▶ _Work to be completed_:
Working through the lines below, return each one that holds "contacts".

#### Listed records ####

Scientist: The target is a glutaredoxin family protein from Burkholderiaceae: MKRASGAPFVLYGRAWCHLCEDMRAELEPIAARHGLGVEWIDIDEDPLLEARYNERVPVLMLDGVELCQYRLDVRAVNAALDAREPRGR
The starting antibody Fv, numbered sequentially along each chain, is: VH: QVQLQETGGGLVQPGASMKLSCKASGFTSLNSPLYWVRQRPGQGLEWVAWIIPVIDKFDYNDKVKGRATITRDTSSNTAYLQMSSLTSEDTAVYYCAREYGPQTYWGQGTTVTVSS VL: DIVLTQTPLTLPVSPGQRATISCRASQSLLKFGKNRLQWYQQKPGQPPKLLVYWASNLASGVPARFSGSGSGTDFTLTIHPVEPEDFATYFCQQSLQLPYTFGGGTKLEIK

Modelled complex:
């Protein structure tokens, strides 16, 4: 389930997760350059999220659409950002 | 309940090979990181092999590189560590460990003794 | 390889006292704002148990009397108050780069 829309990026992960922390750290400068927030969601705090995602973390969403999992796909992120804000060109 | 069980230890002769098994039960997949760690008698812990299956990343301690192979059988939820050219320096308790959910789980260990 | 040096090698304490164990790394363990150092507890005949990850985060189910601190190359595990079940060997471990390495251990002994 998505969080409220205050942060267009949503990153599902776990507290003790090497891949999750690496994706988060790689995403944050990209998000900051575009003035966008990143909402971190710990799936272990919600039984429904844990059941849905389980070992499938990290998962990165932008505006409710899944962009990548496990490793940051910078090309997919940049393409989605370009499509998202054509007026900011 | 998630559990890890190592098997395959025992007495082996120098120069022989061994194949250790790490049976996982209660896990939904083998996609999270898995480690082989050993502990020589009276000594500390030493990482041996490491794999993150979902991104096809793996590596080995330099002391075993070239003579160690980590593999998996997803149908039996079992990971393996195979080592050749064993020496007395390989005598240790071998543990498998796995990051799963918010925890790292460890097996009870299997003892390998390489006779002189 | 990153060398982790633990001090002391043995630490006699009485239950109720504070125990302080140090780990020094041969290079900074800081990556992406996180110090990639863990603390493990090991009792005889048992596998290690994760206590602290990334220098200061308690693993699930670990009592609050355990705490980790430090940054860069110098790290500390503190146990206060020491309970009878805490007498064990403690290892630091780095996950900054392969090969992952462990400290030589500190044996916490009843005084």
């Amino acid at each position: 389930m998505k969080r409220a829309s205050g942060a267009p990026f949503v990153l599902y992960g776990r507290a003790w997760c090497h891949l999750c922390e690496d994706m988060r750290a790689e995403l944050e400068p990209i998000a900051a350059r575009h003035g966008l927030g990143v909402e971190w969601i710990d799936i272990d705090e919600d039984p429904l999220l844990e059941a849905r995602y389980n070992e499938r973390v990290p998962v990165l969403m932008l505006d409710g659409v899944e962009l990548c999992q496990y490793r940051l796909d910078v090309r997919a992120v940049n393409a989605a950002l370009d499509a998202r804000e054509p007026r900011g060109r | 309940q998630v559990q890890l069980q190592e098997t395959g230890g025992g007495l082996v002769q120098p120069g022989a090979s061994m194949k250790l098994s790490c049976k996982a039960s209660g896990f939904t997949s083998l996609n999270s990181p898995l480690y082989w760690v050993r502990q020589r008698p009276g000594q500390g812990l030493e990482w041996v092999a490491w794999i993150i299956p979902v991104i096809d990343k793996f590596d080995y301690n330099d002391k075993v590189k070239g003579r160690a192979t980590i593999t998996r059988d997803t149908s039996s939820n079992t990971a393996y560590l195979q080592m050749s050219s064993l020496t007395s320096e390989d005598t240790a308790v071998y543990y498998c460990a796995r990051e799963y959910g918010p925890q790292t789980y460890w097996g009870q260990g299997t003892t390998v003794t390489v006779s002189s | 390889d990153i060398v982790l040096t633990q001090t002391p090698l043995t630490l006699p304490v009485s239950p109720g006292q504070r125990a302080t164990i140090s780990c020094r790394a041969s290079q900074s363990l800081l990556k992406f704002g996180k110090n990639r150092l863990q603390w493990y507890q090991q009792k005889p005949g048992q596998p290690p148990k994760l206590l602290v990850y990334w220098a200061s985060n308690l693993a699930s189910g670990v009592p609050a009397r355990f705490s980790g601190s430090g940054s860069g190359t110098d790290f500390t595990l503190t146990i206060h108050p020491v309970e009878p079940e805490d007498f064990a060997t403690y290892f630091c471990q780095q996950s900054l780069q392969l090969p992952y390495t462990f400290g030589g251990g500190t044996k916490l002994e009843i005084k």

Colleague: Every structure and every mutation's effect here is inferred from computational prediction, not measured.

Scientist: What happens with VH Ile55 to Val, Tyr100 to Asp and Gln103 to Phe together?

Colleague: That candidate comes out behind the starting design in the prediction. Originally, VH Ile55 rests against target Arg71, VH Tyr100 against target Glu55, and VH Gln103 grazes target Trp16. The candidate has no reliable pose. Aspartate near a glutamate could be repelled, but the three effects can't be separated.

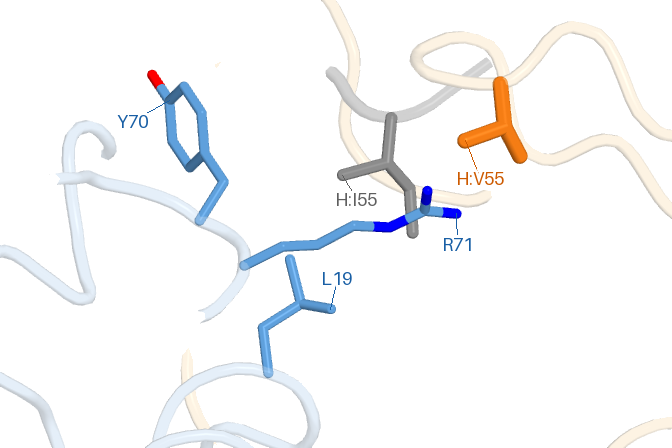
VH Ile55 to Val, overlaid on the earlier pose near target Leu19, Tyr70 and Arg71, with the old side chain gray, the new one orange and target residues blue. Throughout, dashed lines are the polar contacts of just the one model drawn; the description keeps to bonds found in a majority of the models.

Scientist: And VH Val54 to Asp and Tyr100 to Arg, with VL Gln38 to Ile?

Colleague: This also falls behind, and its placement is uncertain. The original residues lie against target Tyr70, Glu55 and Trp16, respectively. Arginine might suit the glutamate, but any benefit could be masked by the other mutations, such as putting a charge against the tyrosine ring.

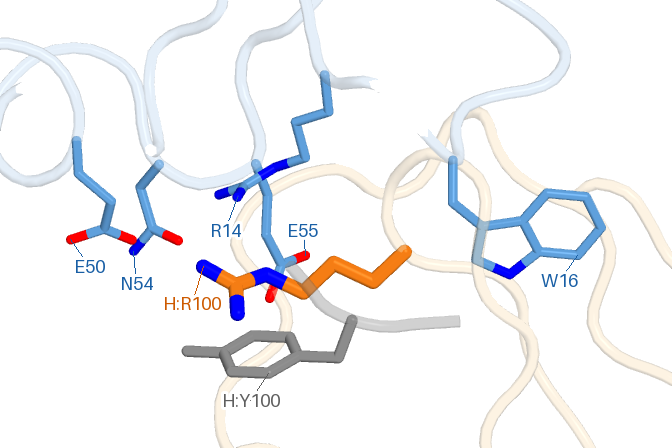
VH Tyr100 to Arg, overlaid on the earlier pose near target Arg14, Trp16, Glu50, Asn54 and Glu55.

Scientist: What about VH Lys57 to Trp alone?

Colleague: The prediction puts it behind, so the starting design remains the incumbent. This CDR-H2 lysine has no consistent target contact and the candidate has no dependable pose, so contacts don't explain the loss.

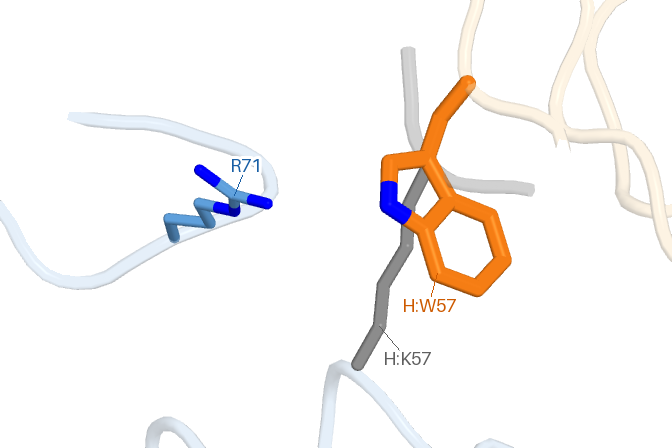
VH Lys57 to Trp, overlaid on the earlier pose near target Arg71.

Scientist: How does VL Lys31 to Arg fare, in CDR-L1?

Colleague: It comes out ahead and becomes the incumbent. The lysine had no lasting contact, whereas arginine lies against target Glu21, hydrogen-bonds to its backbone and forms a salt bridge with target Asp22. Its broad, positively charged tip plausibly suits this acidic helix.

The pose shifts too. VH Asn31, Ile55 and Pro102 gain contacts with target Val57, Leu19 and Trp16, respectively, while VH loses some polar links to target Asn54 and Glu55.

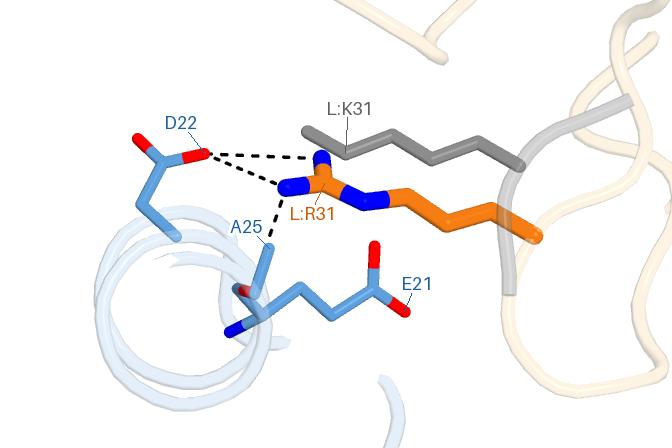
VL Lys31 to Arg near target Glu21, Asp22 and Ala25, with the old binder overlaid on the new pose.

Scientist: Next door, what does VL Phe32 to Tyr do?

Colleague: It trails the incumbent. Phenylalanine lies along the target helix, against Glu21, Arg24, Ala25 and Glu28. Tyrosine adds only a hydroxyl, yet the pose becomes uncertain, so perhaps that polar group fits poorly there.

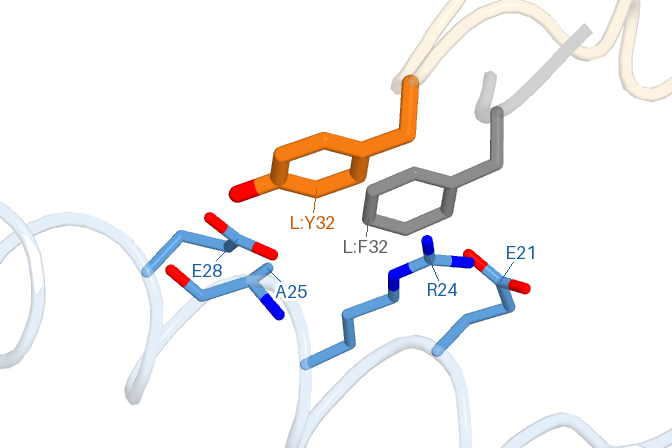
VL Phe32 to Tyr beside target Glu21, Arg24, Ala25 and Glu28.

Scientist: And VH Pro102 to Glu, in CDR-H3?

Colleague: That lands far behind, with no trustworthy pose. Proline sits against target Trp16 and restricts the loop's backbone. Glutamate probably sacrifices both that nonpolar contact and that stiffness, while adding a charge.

####

▶ _Written solution_:
VH Ile55 to Val, overlaid on the earlier pose near target Leu19, Tyr70 and Arg71, with the old side chain gray, the new one orange and target residues blue. Throughout, dashed lines are the polar contacts of just the one model drawn; the description keeps to bonds found in a majority of the models.
Colleague: The prediction puts it behind, so the starting design remains the incumbent. This CDR-H2 lysine has no consistent target contact and the candidate has no dependable pose, so contacts don't explain the loss.
The pose shifts too. VH Asn31, Ile55 and Pro102 gain contacts with target Val57, Leu19 and Trp16, respectively, while VH loses some polar links to target Asn54 and Glu55.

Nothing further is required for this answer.